Changing his identify to GauZ’ at the age of 15 was Armand Patrick Gbaka-Brédé’s first actual political act. “You know, in France, Armand is a very sexy name,” says the Ivorian author with fun. But, for him, additionally it is a reputation intrinsically linked to France’s cultural imperialism that had eroded the customs, traditions, languages and societies of the individuals it colonised. “Colonisation was not [just] about physical violence, about exploitation of resources. It is [also] about cultural invasion,” says the 54-year-old author, journalist and screenwriter, a speaker at the latest Kerala Literature Festival. “The colonisation victory was to transform our culture.”
Culture is a phrase GauZ’ regularly makes use of, whether or not it’s in relation to the richness of his personal nation or the violence wreaked by colonialism and now its surrogate, capitalism, which he thinks of as a sneaky system with no boundaries. “For me, it is more brutal now. You don’t know the frontiers of your opposition with the system,” says the author of a number of novels, which discover colonisation, immigration and id — together with Standing Heavy, Black Manoo, Portes (Doors) and Comrade Papa, mentioning that in a world formed by a persistent need for an increasing number of, “we are in permanent contradiction. And living in contradiction is a great violence because you don’t know who you are.”
What counts is energy
Standing Heavy, his debut novel, which was shortlisted for the International Booker Prize in 2023, is a pointy, scathing satire of France’s colonial legacy, race politics and the interrelatedness of colonialism and capitalism. “We are always being colonised by something or some people. They call it soft power, but in the expressions of power, there is power. Soft doesn’t count; what counts is power,” says GauZ’.
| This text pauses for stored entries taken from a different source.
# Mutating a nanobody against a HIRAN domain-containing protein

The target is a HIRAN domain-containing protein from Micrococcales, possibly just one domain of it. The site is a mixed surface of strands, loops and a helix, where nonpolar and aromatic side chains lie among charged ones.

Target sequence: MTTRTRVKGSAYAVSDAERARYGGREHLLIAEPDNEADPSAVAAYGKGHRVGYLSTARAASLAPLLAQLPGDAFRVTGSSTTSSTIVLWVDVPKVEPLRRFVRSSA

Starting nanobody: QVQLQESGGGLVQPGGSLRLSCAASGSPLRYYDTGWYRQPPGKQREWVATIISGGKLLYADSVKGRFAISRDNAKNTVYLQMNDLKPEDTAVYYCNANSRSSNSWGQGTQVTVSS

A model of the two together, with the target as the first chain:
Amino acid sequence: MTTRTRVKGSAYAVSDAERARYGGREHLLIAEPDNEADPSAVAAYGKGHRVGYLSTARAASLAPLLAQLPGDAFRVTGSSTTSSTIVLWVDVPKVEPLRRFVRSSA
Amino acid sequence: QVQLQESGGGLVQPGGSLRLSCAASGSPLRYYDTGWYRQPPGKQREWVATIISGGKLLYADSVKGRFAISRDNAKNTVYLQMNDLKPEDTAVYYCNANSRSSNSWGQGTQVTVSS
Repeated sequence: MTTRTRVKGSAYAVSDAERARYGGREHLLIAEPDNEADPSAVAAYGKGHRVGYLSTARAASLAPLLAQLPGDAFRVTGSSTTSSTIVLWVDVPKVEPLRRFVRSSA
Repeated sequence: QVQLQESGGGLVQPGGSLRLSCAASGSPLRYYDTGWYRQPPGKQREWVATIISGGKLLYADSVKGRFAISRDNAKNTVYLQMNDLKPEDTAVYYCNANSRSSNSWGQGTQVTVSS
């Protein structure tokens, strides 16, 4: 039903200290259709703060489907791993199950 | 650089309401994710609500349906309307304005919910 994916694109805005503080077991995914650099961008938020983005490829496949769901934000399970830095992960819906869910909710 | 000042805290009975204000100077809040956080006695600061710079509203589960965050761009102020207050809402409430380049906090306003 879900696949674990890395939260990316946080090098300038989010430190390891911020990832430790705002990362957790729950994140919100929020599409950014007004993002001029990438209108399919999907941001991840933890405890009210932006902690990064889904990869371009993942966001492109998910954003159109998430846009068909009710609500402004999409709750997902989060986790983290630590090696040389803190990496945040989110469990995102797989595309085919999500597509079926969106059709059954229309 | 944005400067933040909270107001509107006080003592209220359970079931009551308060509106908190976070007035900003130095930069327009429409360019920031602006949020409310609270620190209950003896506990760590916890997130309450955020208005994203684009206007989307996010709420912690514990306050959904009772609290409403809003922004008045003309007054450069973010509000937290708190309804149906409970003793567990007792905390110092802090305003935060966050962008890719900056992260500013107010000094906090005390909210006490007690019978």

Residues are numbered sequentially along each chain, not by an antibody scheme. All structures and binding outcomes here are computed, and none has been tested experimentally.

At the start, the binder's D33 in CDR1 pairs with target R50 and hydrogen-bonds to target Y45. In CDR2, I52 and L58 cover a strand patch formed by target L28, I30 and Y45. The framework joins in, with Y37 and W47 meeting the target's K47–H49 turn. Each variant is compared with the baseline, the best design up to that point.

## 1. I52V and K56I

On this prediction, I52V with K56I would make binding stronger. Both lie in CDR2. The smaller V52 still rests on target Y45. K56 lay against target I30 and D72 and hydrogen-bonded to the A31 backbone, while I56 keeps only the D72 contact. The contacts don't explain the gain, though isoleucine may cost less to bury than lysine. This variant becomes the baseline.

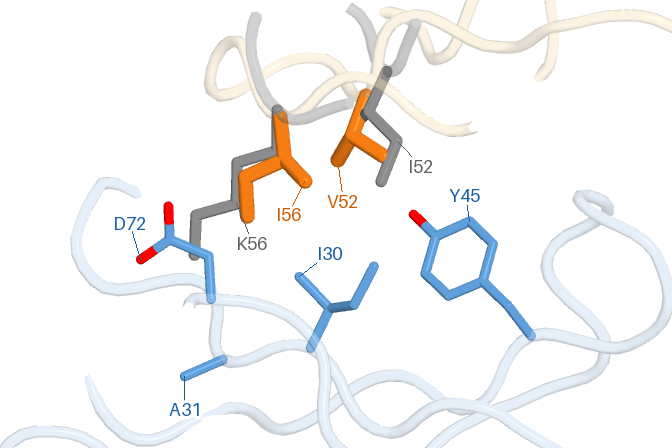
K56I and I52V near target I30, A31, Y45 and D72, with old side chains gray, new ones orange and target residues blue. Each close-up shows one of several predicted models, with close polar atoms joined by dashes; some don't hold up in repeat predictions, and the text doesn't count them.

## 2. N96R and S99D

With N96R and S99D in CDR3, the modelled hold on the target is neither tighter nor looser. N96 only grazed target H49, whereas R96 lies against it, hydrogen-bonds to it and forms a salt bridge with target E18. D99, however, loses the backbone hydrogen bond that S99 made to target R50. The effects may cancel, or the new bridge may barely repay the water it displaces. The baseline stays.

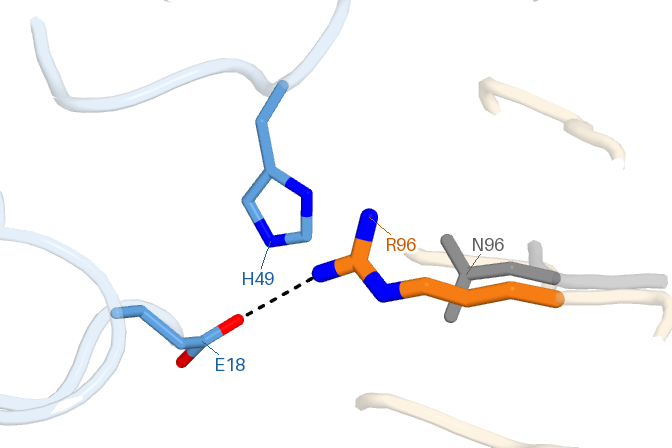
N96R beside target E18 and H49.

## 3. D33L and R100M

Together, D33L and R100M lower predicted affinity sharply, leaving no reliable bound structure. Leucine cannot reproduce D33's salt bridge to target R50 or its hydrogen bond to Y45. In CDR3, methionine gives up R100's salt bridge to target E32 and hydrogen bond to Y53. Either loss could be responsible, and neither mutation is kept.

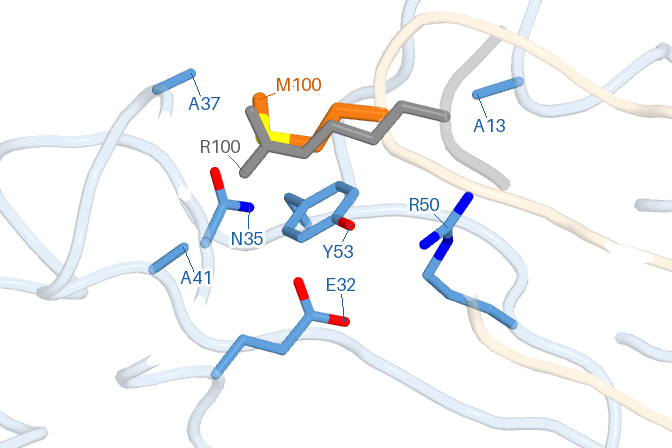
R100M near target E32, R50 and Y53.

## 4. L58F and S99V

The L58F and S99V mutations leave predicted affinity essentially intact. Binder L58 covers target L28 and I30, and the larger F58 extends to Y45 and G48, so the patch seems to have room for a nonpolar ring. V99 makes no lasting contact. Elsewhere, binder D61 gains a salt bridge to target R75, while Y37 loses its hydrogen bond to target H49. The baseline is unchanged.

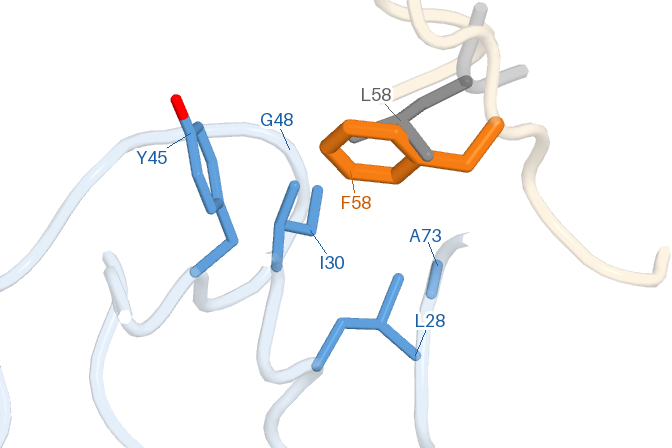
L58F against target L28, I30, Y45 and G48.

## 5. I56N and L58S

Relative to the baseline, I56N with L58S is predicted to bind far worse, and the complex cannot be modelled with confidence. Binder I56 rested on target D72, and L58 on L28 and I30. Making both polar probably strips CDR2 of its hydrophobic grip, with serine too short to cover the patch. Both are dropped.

2023 International Booker Prize shortlisted Standing Heavy
The novel, initially revealed in French in 2014 earlier than being translated into English by Frank Wynne after which republished in 2022, is instructed from the perspective of undocumented African safety guards working in a Parisian shopping center — people who find themselves “doubly invisible,” he says. “Someone told me that you are the writer of the invisible, and I am OK with that. Is it not crazy to ignore a human being in a place you enter?” The ebook’s title refers to each the safety guard job that calls for individuals to face for his or her supper, so to talk, in addition to to the heft of France’s colonial legacy. “People thanked me for writing it, telling me that now they actually saw the security; I think that is the greatest success of this book,” he says.
Standing Heavy, crammed with perspicacious commentary and wry observations, takes an anthropological strategy in direction of customers in retail areas, thus subverting the conventional white gaze. According to him, for the final 400 years, the western world, which has consistently exerted energy over different individuals, typically sees itself as a paragon of civilisation. “They are sure that things cannot change because they don’t have the memory of lost civilisation.” But, in his opinion, for colonised individuals, colonialism was merely a brand new layer of their already culturally wealthy lives. “We have their languages, and we know their classics. But we still have our storytelling: of the bush, of the Savannah. We still have our own cosmogony, our own anthropology, our own way of seeing the world.”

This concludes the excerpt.